Try it | The lines below, from the one containing "Mutant 5. Y60F" through the one containing "Y60F shown with target Glu43 and Arg45.", should be set down exactly, with no pictures and nothing else.

==== Records provided ====

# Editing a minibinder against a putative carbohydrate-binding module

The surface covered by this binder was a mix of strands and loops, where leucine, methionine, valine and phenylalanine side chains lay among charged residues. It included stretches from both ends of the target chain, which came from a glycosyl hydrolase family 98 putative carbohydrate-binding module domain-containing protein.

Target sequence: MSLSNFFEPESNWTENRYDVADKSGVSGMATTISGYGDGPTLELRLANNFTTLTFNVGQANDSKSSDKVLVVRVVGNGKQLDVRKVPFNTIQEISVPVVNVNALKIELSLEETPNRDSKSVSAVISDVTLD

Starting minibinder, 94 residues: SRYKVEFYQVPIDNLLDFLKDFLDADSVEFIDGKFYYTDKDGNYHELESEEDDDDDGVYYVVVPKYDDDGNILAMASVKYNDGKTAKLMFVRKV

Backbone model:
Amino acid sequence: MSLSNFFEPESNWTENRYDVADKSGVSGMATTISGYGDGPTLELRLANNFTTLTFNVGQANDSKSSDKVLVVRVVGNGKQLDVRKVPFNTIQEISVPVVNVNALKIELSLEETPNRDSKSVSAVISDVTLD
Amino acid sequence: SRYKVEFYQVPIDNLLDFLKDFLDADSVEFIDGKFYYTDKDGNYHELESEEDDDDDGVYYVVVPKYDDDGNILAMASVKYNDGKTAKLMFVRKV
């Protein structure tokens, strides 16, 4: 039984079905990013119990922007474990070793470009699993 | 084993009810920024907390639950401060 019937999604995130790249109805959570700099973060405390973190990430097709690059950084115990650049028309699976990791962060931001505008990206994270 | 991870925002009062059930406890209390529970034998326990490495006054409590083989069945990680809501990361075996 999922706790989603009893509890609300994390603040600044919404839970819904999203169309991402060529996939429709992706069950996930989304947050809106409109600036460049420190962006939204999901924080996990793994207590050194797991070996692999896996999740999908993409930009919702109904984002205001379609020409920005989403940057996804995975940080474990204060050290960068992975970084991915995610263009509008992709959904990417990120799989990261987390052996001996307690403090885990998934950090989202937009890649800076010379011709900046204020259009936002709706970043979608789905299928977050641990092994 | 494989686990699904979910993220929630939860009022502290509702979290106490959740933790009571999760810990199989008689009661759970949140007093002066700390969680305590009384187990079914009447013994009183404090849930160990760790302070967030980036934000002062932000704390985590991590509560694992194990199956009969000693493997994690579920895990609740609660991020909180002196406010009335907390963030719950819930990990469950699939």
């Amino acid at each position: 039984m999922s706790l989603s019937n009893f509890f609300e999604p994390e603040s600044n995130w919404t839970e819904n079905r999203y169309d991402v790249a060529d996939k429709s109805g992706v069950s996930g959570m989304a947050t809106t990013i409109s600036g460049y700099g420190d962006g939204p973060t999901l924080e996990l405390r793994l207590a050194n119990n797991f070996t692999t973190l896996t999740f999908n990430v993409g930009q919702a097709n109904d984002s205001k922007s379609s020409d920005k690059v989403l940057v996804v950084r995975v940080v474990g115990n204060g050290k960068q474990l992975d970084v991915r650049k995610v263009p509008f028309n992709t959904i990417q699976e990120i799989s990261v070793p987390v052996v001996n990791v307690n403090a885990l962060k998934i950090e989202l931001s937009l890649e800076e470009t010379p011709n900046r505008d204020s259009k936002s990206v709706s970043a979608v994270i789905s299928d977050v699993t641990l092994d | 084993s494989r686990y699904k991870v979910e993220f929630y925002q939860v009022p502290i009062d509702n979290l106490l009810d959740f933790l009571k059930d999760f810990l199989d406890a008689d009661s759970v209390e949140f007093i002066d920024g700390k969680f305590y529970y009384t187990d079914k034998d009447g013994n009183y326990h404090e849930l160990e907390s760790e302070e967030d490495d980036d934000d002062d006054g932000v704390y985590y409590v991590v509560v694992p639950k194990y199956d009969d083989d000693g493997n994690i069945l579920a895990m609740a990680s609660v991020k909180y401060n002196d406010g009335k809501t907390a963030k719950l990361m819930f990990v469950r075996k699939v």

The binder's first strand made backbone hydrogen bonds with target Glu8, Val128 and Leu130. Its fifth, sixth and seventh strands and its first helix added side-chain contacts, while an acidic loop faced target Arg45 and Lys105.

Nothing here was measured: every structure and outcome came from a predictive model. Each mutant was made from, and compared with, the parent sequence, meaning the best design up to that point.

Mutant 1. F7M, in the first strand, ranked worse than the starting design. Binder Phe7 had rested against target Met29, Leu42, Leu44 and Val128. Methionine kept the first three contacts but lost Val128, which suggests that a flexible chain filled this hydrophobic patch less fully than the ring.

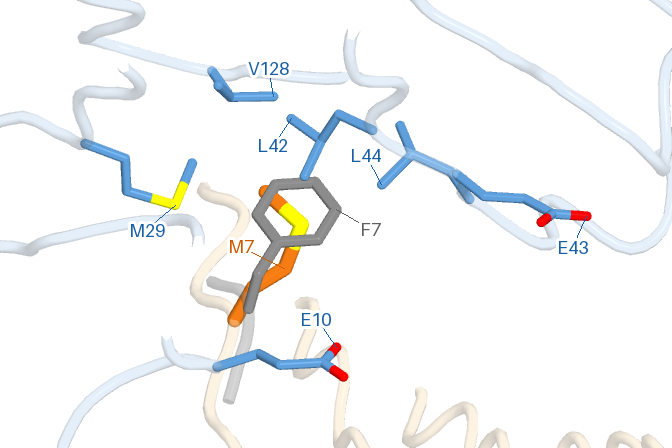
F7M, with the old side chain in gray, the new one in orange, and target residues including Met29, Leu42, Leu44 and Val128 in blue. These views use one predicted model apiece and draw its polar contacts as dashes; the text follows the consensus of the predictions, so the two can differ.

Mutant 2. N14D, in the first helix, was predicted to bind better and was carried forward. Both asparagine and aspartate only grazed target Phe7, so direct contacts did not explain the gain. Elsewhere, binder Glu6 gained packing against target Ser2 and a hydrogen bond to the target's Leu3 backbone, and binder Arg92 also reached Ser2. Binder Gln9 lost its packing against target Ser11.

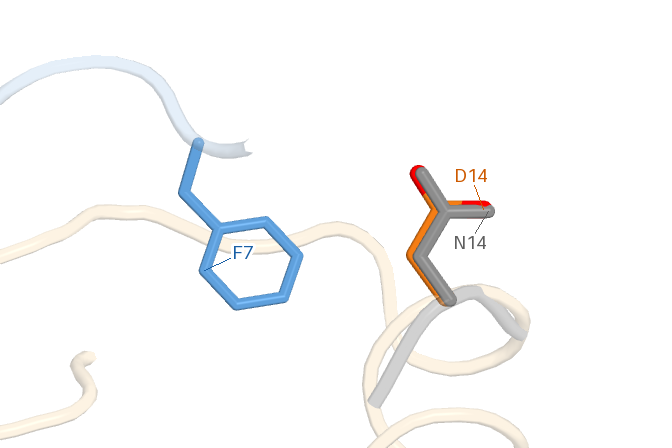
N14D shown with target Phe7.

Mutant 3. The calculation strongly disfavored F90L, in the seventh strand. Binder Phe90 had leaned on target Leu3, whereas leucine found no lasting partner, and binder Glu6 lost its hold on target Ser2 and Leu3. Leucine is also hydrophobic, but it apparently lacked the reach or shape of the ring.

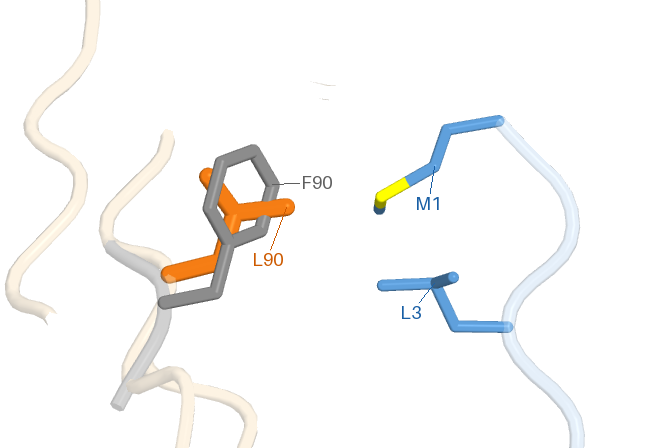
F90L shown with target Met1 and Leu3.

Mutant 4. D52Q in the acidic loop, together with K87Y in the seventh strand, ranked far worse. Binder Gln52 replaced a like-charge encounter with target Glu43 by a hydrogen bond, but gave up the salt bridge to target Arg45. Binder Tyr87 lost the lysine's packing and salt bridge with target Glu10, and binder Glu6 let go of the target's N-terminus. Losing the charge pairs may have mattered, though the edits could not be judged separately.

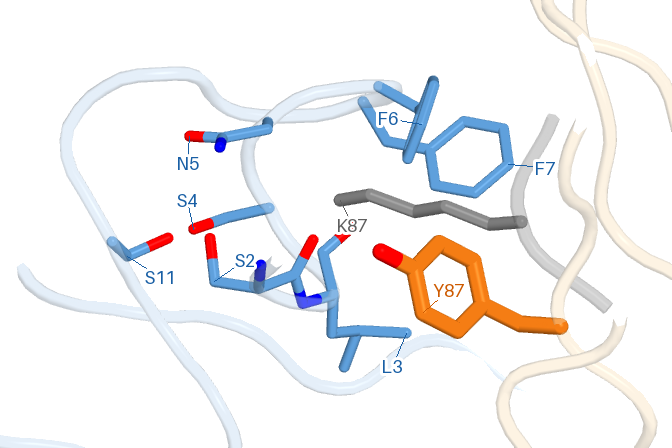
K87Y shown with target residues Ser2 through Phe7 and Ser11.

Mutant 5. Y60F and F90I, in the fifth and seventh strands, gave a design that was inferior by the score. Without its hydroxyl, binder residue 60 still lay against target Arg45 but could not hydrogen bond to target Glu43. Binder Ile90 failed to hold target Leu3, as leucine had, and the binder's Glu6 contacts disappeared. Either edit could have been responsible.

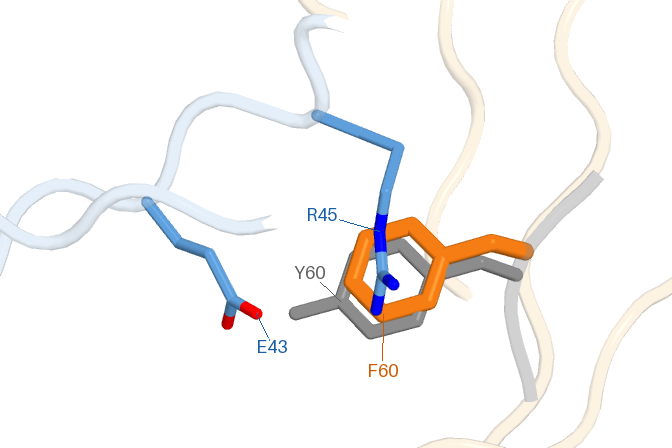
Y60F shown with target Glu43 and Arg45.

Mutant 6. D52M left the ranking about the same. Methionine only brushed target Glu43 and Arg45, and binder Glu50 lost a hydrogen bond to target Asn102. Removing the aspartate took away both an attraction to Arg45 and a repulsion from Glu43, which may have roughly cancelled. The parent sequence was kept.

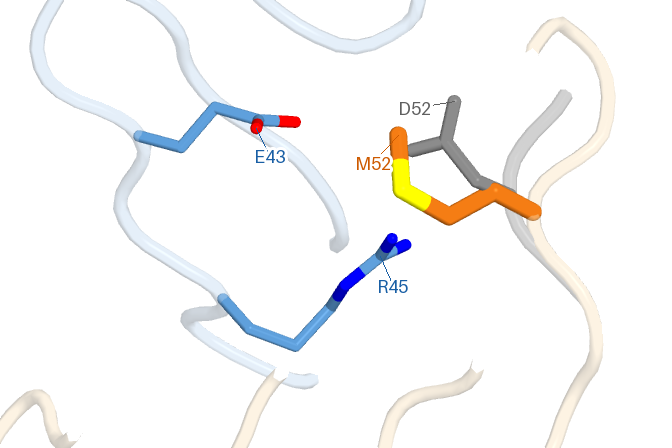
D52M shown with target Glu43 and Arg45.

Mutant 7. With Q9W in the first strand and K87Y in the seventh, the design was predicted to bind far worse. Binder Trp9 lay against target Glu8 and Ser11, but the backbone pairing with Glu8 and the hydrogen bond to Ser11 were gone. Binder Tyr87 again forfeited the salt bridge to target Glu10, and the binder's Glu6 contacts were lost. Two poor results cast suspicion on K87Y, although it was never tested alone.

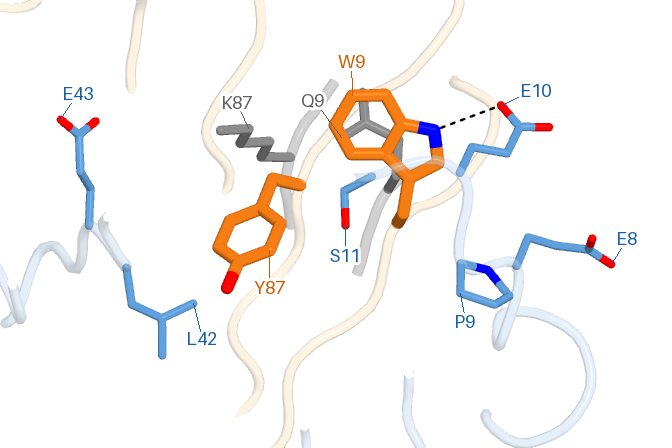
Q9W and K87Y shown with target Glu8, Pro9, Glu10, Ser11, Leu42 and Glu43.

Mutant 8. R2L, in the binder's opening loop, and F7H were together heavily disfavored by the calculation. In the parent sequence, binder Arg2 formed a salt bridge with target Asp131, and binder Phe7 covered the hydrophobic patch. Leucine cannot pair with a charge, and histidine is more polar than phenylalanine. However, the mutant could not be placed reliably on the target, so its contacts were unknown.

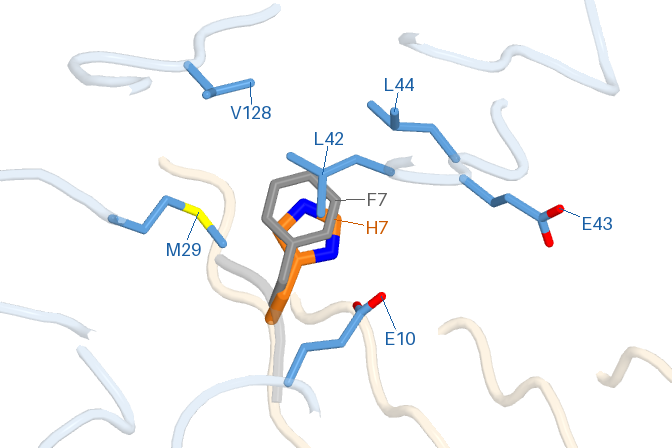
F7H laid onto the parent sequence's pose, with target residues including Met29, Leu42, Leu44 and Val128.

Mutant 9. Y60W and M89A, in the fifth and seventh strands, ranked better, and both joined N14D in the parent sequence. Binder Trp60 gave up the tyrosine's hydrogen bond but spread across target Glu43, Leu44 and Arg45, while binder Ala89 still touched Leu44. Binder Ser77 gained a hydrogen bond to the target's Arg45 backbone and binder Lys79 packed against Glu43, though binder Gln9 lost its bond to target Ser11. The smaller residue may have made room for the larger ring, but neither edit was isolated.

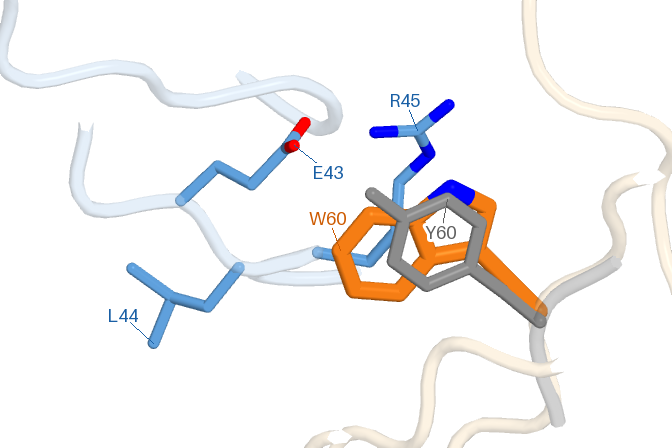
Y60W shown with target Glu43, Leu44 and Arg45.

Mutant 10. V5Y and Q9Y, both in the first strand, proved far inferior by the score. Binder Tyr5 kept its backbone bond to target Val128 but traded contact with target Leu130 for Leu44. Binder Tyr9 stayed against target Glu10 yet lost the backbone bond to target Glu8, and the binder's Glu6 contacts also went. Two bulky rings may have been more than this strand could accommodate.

====

Reply |
Mutant 5. Y60F and F90I, in the fifth and seventh strands, gave a design that was inferior by the score. Without its hydroxyl, binder residue 60 still lay against target Arg45 but could not hydrogen bond to target Glu43. Binder Ile90 failed to hold target Leu3, as leucine had, and the binder's Glu6 contacts disappeared. Either edit could have been responsible.

Y60F shown with target Glu43 and Arg45.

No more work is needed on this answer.